__The problem__:
The records follow. Print, word for word, the first line through the "The binder covers" line.

*** Given entries Section Begins ***

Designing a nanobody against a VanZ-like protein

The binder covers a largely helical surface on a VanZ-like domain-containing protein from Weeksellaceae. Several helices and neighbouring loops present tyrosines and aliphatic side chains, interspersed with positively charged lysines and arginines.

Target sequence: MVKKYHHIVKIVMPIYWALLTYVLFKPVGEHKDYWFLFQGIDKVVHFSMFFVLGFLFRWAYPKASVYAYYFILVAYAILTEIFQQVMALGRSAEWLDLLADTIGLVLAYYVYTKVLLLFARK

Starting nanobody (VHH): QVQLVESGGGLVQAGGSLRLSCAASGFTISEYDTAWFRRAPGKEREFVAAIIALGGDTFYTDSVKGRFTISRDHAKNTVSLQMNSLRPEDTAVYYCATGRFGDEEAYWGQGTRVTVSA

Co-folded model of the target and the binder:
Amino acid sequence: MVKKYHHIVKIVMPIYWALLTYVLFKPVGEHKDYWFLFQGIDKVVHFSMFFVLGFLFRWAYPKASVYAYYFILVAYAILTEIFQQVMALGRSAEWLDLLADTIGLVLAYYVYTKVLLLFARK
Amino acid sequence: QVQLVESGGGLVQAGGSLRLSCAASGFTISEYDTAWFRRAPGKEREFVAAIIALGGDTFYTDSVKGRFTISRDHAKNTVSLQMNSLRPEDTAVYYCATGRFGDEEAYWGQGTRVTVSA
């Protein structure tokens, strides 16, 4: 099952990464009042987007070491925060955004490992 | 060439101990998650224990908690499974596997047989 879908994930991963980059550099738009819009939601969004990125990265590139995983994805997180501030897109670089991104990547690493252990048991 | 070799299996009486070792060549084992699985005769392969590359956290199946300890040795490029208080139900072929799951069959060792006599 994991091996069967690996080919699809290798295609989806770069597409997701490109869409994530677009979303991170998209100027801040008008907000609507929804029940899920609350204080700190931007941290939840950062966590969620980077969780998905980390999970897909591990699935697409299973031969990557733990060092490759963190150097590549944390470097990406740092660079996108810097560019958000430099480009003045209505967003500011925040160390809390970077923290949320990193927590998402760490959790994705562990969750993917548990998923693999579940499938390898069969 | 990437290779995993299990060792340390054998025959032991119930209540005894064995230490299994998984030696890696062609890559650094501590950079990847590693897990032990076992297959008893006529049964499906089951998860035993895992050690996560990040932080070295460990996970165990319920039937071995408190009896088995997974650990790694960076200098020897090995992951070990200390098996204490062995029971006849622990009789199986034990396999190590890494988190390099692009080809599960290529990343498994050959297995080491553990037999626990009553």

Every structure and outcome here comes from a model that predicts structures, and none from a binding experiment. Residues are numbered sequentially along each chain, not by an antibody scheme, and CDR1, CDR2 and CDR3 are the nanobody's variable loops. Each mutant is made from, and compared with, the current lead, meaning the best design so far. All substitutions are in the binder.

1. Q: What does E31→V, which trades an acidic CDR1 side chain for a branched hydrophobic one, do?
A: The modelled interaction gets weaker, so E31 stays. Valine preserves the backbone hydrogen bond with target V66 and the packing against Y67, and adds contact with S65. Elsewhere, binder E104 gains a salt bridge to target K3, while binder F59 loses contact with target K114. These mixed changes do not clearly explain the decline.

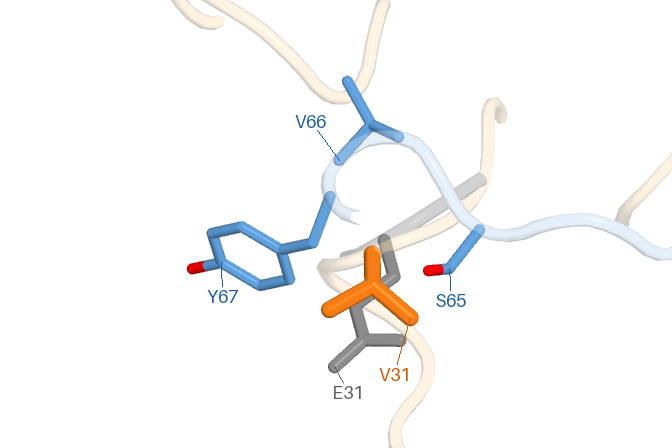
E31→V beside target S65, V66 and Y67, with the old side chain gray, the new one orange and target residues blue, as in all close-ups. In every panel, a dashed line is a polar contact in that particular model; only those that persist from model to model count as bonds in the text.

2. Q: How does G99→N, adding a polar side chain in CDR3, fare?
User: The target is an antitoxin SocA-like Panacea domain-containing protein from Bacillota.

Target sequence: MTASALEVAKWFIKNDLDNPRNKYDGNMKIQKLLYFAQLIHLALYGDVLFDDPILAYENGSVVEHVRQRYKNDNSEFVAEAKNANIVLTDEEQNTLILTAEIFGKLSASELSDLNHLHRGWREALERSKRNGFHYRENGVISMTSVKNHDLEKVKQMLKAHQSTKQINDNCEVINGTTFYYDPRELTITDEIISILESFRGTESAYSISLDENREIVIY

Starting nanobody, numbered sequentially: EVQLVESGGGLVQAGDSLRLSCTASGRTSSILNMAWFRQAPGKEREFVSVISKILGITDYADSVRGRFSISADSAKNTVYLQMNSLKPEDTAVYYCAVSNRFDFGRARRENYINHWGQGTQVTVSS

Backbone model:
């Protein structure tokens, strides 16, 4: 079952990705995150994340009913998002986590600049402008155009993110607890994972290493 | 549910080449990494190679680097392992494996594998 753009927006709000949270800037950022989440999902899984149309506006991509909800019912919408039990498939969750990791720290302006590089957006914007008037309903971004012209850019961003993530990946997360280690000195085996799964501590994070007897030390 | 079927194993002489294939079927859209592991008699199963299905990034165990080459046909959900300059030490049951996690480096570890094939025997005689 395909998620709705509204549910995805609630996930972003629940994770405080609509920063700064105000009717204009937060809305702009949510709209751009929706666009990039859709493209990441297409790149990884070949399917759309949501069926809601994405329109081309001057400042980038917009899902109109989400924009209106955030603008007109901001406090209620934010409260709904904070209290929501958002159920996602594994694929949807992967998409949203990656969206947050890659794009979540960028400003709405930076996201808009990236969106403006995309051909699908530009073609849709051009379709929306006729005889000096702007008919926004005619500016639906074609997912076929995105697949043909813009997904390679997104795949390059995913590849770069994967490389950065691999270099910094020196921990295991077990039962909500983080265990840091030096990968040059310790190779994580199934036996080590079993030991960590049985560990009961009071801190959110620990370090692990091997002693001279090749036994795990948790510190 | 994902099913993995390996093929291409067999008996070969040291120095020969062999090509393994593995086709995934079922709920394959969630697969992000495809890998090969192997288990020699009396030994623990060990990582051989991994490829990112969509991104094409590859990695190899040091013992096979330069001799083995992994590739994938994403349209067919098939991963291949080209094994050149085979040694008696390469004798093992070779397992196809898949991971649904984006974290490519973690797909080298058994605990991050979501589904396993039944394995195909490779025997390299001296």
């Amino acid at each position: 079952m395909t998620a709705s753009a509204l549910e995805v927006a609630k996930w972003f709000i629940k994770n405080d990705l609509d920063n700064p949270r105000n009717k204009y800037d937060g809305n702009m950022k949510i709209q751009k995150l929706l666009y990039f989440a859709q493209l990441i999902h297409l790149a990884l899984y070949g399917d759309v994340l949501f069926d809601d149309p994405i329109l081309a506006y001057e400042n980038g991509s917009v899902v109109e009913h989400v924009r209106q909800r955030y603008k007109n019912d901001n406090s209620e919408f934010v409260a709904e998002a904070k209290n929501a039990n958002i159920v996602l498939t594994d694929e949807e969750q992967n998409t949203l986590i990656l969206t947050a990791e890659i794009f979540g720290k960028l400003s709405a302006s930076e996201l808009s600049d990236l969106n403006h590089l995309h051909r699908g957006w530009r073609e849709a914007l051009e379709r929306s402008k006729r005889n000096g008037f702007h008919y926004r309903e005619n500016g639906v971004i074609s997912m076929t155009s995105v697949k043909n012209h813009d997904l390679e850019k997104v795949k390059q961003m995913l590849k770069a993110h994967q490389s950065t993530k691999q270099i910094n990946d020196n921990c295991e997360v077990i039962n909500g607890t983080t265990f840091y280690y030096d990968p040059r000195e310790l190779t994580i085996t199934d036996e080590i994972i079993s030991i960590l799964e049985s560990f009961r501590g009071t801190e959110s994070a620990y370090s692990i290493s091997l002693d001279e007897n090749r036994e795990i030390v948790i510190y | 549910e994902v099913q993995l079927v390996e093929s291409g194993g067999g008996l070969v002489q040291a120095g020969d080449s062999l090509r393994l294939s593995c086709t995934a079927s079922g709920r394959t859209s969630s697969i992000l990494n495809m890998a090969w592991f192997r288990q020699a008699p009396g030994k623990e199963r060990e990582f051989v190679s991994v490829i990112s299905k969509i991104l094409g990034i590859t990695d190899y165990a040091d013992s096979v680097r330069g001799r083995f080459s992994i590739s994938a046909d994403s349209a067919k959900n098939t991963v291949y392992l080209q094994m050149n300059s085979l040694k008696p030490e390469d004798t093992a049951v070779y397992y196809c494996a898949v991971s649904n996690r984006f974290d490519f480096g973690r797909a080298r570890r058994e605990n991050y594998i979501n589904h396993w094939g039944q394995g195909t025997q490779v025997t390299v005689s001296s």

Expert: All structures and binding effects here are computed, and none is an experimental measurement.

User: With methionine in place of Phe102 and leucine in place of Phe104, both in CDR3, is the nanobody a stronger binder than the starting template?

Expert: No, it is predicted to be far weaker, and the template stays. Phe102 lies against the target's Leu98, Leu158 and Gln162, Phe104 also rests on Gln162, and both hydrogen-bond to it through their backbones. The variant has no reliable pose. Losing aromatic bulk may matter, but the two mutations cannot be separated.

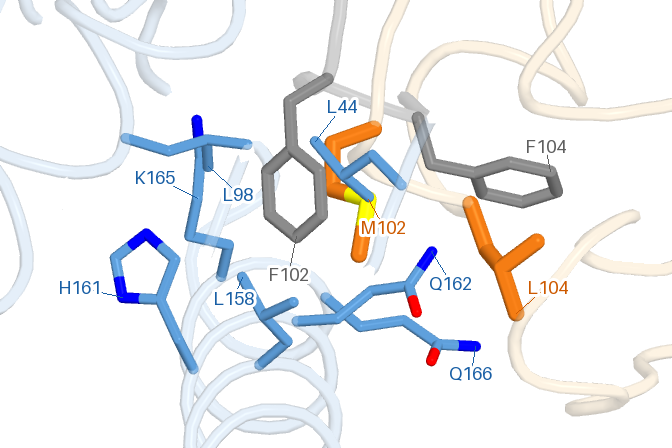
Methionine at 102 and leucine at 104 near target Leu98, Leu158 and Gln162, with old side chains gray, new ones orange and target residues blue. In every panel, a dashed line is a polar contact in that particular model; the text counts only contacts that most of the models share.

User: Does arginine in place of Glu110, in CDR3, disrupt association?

*** Given entries Section Ends ***

__Output for this task__:
Designing a nanobody against a VanZ-like protein

The binder covers a largely helical surface on a VanZ-like domain-containing protein from Weeksellaceae. Several helices and neighbouring loops present tyrosines and aliphatic side chains, interspersed with positively charged lysines and arginines.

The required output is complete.